Dazu sind teilweise umfangreiche Expertisen notwendig, die einerseits die Auswirkungen auf
die Unternehmung selbst, aber auch die Auswirkungen auf das Umfeld einbeziehen. Derartige
Auswirkungsanalysen sind beispielsweise notwendig, wenn geprüft werden muss, ob durch die
Ansiedlung eines neuen Einkaufszentrums in einer Stadt ein echter Funktionszuwachs erzielt
wird oder ob hierdurch lediglich eine Verlagerung der bestehenden Unternehmen oder sogar
deren Verdrängung stattfinden.
Betrachtet man eine unternehmensinterne Standortentscheidung, so sollten alle relevanten
Standortfaktoren systematisch zusammengeführt werden. Dabei werden für das Projekt maßgebliche Standortfaktoren untersucht, wie z. B.:
• Lage: Innenstadt, Stadtrand, Land, „Ansehen“ und Attraktivität der Lage, Potential
• Verkehrsanbindung: Autobahn-, Bahnhof-, Flugplatznähe, Parkplätze, Erreichbarkeit,
ggf. Möglichkeit der Schwertransportanlieferung
• Erschließung: bestehende Stromversorgung, Wasserversorgung, Brunnenbohrungen,
Abwasser, Klärwerksnähe, inkl. entsprechender Gebühren
• Expansionsmöglichkeiten: Gebäudeerweiterung, Flächen im Umfeld, ggf. externe
Vermietung einzelner Gebäudeteile inkl. Erschließung
• Behördliche Auflagen: Auflagen in B-Plänen und Satzungen, Arbeitsstättenverordnung etc.

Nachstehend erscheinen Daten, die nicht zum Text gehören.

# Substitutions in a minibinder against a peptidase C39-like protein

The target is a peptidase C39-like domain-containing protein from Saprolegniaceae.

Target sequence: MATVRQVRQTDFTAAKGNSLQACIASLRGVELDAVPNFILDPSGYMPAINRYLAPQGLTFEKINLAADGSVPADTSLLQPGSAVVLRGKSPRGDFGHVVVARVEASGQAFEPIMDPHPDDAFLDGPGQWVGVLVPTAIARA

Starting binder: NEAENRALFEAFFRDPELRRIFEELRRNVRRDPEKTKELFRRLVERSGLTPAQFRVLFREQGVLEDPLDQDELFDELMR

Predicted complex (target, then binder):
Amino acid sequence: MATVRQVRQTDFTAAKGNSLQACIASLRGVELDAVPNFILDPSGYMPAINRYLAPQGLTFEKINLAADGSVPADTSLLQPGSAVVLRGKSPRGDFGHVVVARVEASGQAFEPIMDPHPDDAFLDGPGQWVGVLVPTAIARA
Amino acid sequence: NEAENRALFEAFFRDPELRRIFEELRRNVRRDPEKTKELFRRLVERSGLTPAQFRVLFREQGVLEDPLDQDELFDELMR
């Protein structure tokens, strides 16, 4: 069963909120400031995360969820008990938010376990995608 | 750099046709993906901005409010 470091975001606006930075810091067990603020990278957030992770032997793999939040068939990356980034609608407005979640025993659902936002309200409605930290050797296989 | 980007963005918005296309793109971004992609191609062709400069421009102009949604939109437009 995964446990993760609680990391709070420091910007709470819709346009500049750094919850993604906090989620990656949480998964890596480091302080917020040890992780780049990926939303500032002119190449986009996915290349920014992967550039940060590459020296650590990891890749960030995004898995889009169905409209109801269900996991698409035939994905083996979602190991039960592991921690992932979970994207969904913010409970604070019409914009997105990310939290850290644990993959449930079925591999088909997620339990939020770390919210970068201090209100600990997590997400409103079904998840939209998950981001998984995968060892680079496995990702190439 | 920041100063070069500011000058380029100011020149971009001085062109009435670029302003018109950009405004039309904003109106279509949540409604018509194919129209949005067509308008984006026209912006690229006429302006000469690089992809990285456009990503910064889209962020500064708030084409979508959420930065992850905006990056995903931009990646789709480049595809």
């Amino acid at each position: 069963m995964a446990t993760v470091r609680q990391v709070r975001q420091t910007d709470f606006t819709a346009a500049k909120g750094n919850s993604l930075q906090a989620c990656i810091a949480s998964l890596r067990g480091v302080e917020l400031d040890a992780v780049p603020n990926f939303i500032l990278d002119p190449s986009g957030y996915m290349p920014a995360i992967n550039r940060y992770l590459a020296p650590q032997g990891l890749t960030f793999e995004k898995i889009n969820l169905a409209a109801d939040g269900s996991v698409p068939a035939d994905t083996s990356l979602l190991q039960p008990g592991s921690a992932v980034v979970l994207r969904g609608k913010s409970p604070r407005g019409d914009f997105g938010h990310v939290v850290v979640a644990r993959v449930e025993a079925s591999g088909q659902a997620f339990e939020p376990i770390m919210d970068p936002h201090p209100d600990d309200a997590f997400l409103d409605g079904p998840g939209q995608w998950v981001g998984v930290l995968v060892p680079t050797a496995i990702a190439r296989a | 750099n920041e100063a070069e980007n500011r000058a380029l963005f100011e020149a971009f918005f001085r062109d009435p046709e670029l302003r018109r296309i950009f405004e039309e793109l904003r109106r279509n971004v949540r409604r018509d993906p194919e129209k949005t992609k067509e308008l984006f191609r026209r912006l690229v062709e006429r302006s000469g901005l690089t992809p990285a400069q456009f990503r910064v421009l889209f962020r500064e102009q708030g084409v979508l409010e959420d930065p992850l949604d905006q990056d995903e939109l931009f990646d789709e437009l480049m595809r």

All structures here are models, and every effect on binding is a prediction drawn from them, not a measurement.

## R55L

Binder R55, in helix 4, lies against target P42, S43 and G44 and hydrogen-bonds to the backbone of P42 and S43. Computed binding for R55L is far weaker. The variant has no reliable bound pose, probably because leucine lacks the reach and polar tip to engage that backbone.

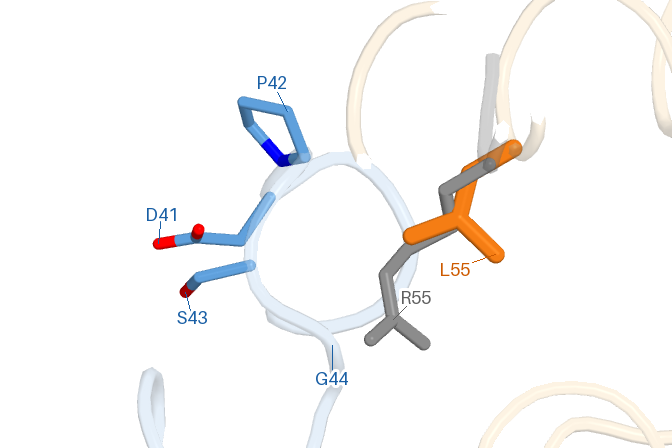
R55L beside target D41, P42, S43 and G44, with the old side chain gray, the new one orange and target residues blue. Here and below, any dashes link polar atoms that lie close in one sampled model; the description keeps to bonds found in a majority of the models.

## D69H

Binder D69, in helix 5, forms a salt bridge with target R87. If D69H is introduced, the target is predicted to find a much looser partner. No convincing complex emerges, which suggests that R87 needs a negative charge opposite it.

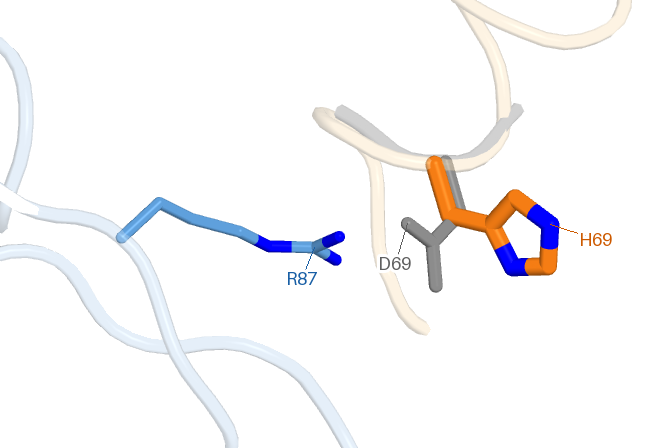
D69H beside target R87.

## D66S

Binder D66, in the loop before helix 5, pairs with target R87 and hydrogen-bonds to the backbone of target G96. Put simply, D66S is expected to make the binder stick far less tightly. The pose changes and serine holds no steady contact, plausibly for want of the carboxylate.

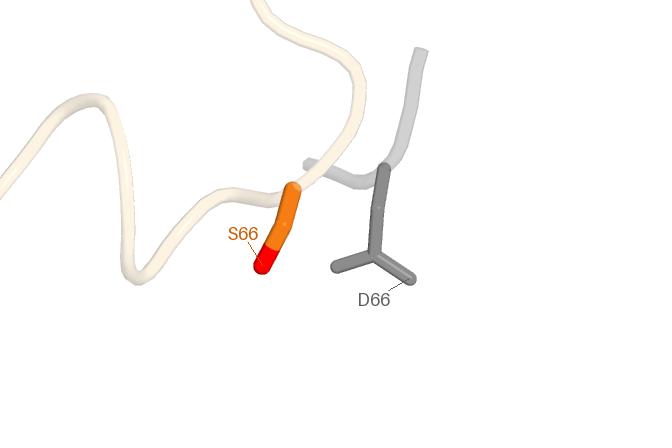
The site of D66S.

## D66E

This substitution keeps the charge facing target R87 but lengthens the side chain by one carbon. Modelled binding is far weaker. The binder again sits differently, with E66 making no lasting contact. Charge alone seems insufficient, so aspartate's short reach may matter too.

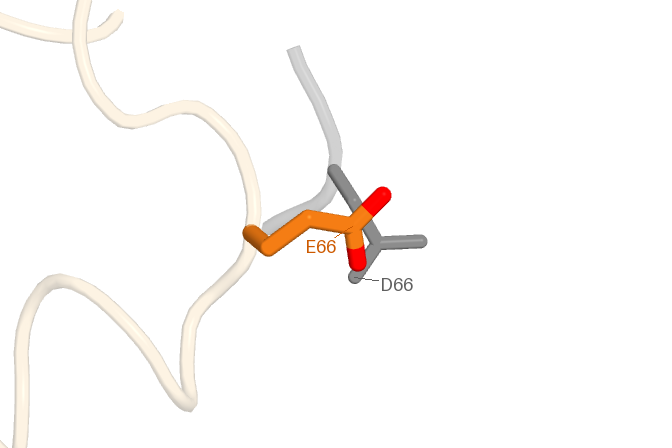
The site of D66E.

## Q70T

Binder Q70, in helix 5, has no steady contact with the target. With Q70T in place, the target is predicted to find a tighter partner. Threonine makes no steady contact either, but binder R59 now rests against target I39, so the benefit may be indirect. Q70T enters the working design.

• Kundennähe: Nachbarschaft zu Großkunden und/oder Endkunden, Einzugsbereich des
Standorts, Standortverknüpfungen mit Unternehmenstradition, Gewohnheit der Kunden
• Konkurrenz: Mitbewerber im gleichen Marktsegment im gleichen Einzugsbereich
• Mitarbeiter: Universitätsnähe, Qualifikationsgrad von Mitarbeitern, Arbeitslosigkeit
• Soziale Faktoren: angenehmes Umfeld, Einkaufsmöglichkeiten, Kulturangebote
• Kosten: Miete, Steuern, Umbau, Ausbau, Fahrtkosten
Je nachdem, ob sich Standortfaktoren über Kenngrößen definieren und bewerten lassen, unterscheidet man in „harte“ und „weiche“ Standortfaktoren. Bei einem Standortvergleich lassen
sich harte Standortfaktoren direkt über monetäre oder andere Zahlenkennwerte vergleichen.